Adam was silent for a couple of seconds. Then he said, “That ain’t going to happen. None of it.”
“Oh it ain’t?”
“No. Ryerson can’t do nothing to you for what happened to his car, any more’n you can do anything to him for killing Red. Not legally. He’s got no proof who fired those rounds last night. If there was anything he could do, it’d have been the sheriff talking to you this morning, not him.”
“Maybe,” Mitch said, but he wasn’t so sure.
“If he did swear out a complaint against you,” Hod said, “you could do the same thing to him, couldn’t you?” He’d been watching with round eyes and looking nervous. Hod was always nervous when things shifted off an even keel. “On account of Red, I mean?”

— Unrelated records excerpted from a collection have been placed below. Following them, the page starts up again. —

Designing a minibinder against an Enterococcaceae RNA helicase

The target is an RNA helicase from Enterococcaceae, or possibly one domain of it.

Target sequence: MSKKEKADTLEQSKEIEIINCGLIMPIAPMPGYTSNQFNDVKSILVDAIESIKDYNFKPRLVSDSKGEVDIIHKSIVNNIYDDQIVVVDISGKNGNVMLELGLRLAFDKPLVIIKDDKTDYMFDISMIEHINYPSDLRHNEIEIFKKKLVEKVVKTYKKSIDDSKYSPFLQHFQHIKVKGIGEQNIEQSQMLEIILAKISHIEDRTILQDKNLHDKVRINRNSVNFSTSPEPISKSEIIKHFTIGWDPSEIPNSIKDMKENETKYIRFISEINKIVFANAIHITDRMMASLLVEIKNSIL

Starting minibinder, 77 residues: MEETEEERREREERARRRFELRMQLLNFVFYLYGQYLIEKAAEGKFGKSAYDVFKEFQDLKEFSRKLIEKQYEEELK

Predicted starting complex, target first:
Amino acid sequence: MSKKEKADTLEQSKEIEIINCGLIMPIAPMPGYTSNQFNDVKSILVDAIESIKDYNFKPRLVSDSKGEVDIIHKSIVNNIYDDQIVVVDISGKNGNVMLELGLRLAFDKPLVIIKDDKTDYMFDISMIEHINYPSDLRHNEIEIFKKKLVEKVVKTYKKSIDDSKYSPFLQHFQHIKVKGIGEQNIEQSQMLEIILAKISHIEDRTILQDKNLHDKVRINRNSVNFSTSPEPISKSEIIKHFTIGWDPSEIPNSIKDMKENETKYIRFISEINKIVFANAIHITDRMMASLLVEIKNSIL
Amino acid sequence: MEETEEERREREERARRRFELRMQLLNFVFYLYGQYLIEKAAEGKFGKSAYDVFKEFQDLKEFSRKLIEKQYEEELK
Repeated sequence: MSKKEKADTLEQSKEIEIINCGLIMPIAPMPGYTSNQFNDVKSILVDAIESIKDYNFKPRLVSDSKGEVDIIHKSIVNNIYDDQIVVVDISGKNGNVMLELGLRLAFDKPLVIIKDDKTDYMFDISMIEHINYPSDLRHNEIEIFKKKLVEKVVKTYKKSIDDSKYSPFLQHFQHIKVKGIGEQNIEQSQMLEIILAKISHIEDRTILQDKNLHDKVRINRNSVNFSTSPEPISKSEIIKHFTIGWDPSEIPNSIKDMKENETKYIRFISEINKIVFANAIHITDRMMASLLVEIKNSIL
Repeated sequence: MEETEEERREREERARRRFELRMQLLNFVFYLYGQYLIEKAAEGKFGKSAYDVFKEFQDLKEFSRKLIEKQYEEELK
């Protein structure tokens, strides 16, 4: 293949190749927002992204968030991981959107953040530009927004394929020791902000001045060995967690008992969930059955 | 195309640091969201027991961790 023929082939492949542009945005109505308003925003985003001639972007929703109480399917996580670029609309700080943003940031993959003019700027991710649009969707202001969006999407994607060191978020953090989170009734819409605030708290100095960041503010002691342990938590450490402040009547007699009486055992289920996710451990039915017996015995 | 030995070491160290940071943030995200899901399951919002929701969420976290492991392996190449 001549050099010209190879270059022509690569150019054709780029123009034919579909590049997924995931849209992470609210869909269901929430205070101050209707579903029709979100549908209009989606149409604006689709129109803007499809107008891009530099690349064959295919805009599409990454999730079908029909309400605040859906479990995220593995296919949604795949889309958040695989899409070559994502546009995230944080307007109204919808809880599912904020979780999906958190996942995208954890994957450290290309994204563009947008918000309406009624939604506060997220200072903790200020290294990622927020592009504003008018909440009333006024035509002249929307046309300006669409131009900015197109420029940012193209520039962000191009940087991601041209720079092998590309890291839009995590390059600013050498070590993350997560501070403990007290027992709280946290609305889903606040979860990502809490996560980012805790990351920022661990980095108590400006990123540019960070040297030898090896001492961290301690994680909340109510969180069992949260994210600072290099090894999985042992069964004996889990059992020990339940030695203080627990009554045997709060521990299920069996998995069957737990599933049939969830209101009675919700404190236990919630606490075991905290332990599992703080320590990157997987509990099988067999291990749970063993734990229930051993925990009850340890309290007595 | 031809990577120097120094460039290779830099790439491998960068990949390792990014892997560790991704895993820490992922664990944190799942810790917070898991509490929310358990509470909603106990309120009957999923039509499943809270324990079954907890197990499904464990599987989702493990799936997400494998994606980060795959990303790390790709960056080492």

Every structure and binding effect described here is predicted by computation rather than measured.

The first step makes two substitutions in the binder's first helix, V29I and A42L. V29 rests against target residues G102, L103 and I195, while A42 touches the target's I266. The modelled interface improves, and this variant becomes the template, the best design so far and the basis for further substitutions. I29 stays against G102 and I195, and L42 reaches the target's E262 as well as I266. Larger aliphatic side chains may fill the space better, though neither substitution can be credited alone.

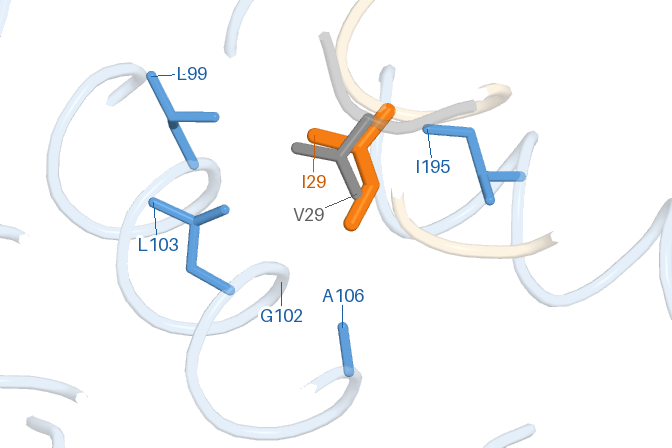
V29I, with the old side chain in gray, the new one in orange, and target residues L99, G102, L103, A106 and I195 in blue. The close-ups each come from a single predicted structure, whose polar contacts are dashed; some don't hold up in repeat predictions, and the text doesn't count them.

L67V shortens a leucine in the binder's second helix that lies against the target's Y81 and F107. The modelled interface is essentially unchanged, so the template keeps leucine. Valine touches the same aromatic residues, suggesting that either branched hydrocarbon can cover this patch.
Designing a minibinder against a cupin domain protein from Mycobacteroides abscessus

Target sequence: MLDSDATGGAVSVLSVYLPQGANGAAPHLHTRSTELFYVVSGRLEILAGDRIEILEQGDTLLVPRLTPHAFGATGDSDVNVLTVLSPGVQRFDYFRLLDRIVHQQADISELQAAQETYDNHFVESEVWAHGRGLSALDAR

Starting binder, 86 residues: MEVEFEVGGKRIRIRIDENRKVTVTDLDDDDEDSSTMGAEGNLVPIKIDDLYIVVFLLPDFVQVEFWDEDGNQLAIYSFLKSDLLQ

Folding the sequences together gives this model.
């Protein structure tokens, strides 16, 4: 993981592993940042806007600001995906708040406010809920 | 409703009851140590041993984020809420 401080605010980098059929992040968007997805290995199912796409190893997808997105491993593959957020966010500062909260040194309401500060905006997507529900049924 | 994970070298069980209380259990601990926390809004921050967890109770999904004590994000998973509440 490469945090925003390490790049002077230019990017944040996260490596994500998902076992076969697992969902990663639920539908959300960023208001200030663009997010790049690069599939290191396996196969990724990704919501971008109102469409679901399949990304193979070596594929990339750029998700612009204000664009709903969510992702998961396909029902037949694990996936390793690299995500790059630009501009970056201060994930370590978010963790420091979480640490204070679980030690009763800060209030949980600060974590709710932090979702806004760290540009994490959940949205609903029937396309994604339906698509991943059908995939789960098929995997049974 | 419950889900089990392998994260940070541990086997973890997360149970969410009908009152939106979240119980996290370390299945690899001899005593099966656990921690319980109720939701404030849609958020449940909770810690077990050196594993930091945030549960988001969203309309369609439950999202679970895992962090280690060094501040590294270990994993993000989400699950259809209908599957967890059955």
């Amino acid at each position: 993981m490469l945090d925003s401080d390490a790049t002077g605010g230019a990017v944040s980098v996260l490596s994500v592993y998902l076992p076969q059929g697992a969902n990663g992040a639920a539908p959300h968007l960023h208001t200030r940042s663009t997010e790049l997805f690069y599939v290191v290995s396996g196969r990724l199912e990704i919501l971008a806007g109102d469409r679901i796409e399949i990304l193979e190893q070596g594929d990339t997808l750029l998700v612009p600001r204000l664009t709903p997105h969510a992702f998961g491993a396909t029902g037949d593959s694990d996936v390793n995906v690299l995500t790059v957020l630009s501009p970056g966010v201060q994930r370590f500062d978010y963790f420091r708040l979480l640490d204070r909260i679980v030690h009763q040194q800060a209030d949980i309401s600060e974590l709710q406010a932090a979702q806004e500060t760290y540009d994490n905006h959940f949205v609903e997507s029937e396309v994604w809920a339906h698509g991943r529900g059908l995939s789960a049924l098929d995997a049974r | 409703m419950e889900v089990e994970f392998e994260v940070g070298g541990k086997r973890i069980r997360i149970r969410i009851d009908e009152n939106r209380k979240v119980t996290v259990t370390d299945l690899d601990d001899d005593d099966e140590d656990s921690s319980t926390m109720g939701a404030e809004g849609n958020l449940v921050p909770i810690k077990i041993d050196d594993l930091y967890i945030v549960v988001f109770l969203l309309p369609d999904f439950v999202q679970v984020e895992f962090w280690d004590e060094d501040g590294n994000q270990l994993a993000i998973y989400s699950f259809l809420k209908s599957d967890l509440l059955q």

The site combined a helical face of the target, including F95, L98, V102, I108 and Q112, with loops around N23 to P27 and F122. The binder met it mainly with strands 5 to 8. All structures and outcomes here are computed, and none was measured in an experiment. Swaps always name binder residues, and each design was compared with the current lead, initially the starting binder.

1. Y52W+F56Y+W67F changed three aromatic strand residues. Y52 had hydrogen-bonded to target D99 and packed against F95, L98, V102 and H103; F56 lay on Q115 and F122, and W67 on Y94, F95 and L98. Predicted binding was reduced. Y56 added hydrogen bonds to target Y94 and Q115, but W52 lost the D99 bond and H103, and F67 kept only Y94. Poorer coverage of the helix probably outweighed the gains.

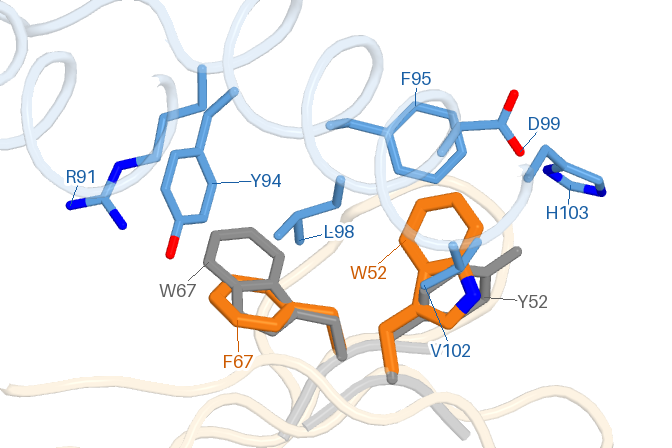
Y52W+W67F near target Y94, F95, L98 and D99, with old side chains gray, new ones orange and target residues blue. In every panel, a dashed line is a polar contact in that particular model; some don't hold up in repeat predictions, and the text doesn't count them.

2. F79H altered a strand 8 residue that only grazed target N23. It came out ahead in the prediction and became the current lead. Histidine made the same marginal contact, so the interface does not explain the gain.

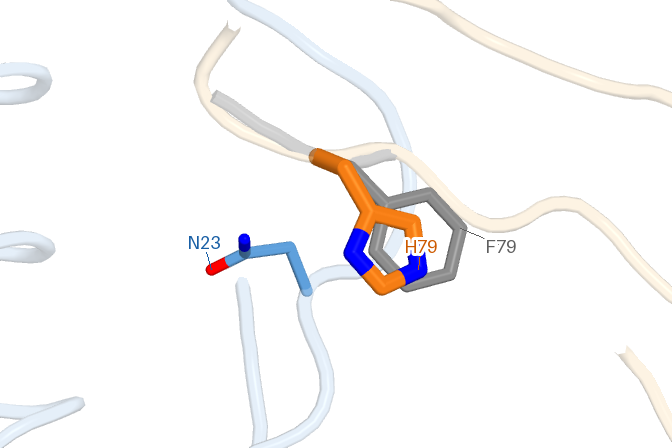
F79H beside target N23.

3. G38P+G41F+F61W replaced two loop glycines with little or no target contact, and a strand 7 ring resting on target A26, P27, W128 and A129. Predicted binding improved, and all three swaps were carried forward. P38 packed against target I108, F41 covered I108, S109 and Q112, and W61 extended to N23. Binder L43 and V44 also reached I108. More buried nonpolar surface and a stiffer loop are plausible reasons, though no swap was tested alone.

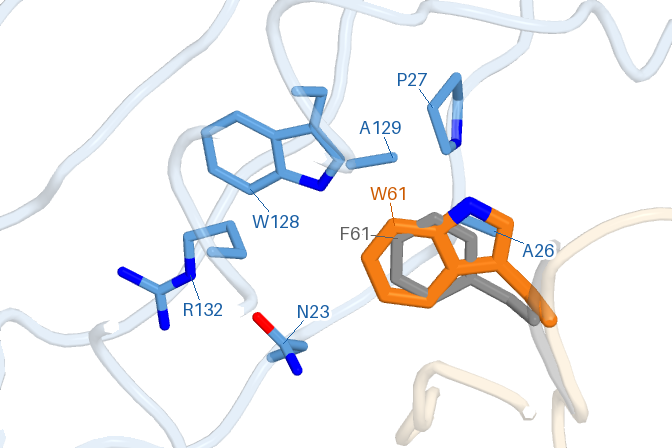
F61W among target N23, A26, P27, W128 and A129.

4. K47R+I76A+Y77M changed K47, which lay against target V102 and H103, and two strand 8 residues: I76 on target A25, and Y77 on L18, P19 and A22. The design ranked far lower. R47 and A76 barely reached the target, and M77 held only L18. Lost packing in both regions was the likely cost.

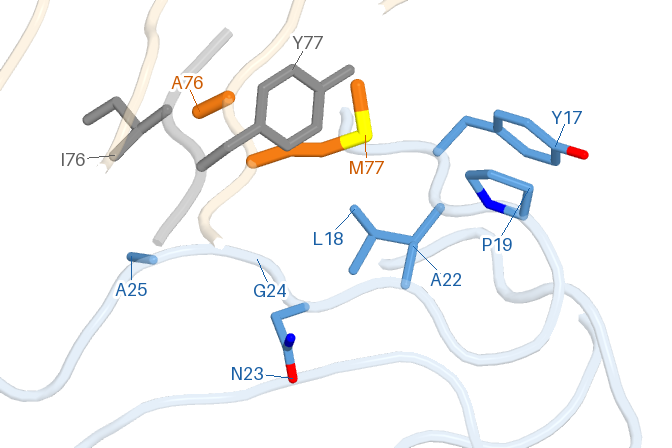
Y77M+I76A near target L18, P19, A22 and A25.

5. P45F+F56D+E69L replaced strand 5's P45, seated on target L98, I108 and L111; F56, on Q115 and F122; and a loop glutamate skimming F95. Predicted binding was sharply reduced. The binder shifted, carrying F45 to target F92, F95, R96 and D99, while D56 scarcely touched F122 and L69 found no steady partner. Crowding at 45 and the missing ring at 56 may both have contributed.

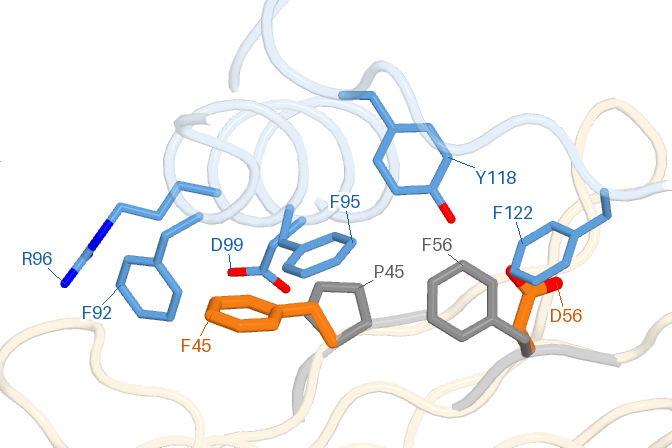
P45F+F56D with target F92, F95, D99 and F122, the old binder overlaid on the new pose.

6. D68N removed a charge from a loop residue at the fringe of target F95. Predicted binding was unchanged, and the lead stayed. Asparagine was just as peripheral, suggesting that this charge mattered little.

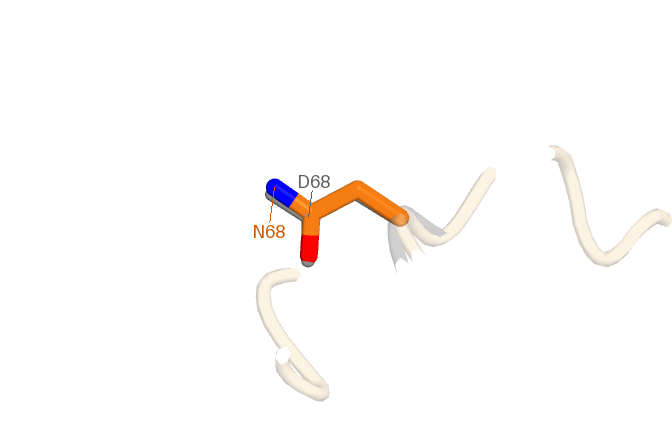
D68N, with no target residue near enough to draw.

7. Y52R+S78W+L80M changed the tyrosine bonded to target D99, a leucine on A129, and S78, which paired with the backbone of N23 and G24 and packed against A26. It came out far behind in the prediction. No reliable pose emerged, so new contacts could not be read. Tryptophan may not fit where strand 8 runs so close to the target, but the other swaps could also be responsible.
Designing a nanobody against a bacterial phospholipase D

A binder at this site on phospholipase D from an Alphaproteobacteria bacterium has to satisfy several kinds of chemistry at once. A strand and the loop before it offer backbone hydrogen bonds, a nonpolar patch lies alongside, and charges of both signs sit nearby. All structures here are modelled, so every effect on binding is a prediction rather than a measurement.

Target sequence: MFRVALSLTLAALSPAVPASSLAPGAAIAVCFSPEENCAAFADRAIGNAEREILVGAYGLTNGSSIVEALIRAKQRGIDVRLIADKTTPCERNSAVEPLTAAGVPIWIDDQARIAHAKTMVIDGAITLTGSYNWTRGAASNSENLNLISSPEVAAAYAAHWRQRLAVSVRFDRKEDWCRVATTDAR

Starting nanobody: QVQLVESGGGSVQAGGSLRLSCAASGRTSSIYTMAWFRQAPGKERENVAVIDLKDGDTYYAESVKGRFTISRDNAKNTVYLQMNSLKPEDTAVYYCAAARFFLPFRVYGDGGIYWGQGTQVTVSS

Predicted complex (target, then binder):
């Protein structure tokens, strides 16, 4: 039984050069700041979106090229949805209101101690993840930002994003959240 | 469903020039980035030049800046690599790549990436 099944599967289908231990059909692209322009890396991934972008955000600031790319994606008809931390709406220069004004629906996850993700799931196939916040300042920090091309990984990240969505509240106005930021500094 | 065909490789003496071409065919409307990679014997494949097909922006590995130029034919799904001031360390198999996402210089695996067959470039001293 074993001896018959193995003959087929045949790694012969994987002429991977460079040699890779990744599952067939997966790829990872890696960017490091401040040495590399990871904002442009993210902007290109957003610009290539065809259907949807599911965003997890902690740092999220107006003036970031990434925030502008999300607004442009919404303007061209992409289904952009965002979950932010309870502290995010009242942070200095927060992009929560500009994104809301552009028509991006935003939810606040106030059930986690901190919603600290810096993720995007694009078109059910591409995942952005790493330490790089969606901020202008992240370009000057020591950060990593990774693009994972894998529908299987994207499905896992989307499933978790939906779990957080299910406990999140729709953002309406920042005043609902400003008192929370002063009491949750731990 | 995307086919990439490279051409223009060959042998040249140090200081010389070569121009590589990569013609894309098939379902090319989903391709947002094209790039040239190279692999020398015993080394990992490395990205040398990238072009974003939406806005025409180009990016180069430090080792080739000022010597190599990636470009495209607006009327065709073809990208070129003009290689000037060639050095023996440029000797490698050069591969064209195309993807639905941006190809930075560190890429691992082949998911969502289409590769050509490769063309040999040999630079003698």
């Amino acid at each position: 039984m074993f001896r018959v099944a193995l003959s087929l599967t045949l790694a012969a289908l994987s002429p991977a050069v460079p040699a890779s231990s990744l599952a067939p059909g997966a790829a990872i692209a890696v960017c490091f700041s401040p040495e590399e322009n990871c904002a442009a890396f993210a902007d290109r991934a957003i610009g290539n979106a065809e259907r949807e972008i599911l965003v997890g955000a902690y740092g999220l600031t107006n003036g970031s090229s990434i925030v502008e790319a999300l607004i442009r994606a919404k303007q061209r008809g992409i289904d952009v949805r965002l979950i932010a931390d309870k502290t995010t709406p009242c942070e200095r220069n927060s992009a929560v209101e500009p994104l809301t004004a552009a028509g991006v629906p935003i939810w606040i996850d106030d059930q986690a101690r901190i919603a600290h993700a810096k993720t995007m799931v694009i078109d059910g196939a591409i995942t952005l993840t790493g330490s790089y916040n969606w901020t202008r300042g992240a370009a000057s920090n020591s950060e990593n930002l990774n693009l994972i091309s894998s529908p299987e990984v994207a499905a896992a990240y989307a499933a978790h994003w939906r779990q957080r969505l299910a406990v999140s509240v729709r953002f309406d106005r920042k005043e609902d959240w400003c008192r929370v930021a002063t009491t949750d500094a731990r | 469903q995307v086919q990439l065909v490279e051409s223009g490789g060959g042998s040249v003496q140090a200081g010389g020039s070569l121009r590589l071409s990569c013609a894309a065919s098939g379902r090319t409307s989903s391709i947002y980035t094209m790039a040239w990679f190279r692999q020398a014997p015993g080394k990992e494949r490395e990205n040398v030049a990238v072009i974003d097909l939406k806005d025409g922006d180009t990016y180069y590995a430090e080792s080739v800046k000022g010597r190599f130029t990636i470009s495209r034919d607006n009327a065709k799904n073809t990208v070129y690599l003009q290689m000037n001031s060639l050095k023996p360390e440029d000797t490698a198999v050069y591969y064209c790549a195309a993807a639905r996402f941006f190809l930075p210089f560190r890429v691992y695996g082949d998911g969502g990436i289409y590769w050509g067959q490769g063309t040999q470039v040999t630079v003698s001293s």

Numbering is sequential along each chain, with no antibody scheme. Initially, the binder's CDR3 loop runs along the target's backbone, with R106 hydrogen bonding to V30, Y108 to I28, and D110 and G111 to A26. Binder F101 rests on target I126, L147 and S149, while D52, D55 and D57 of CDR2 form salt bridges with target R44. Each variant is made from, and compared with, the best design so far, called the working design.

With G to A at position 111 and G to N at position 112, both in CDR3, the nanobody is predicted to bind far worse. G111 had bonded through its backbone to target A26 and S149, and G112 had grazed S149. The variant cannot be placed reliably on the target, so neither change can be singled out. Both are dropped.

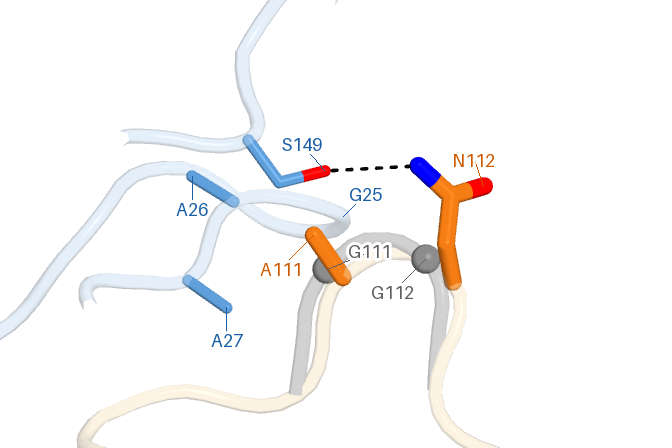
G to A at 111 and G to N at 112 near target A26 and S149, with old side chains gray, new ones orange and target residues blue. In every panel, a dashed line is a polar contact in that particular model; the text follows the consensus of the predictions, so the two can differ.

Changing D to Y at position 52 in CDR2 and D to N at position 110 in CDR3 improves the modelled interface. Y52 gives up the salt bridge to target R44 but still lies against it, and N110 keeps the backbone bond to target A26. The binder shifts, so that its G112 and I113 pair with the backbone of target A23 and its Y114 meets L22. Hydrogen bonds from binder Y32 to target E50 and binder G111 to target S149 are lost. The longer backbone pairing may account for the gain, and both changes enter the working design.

“No. I already told you the sheriff said I couldn’t.”
“Well, couldn’t you sue him for false arrest or something? You could get Gus Brooks, up in Bandon. He’s the best lawyer on the coast.”
“Hod, you talk like a man with a paper asshole. I can’t afford to hire Gus Brooks or any other goddamn lawyer. I can’t afford to get arrested or go to court or miss any damn time at all out on the boat. I can’t hardly make ends meet as it is.”
“Ryerson don’t have time for it either,” Adam said. “He’s out there writing some book-got a year to do it and no more. He ain’t going to make trouble no matter what happens. Putting the sheriff or some lawyer on you don’t buy him nothing but headaches he don’t want.”
Mitch didn’t say anything. He was still mad as hell, but now he didn’t know who he was mad at. Yes he did: it wasn’t Adam, it was Ryerson more than ever. Adam was his friend; Ryerson was a damn radical from California who’d murdered Red just because Red nipped him a little. Adam was stupid sometimes and didn’t use good sense; Ryerson was a dog-murdering son of a bitch.
“Whole damn year of him out at the light,” Mitch said finally. “Sitting out there all high and mighty, killing a man’s dog when he feels like it, threatening people. It ain’t right.”
“No,” Hod said, “but what’s there to do about it?”
“Plenty.”
“Like what?”
“Like send him to hell back to California. Pry his ass out of the lighthouse before this year’s out.”
“You mean force him to leave?”
“Isn’t that what I just said?”
“How you going to do that without him running to the law?”
“There are ways,” Adam said. He looked relieved that Mitch wasn’t pissed at him anymore. “Ain’t there, Mitch?”
“Yeah,” Mitch said. “There are ways.”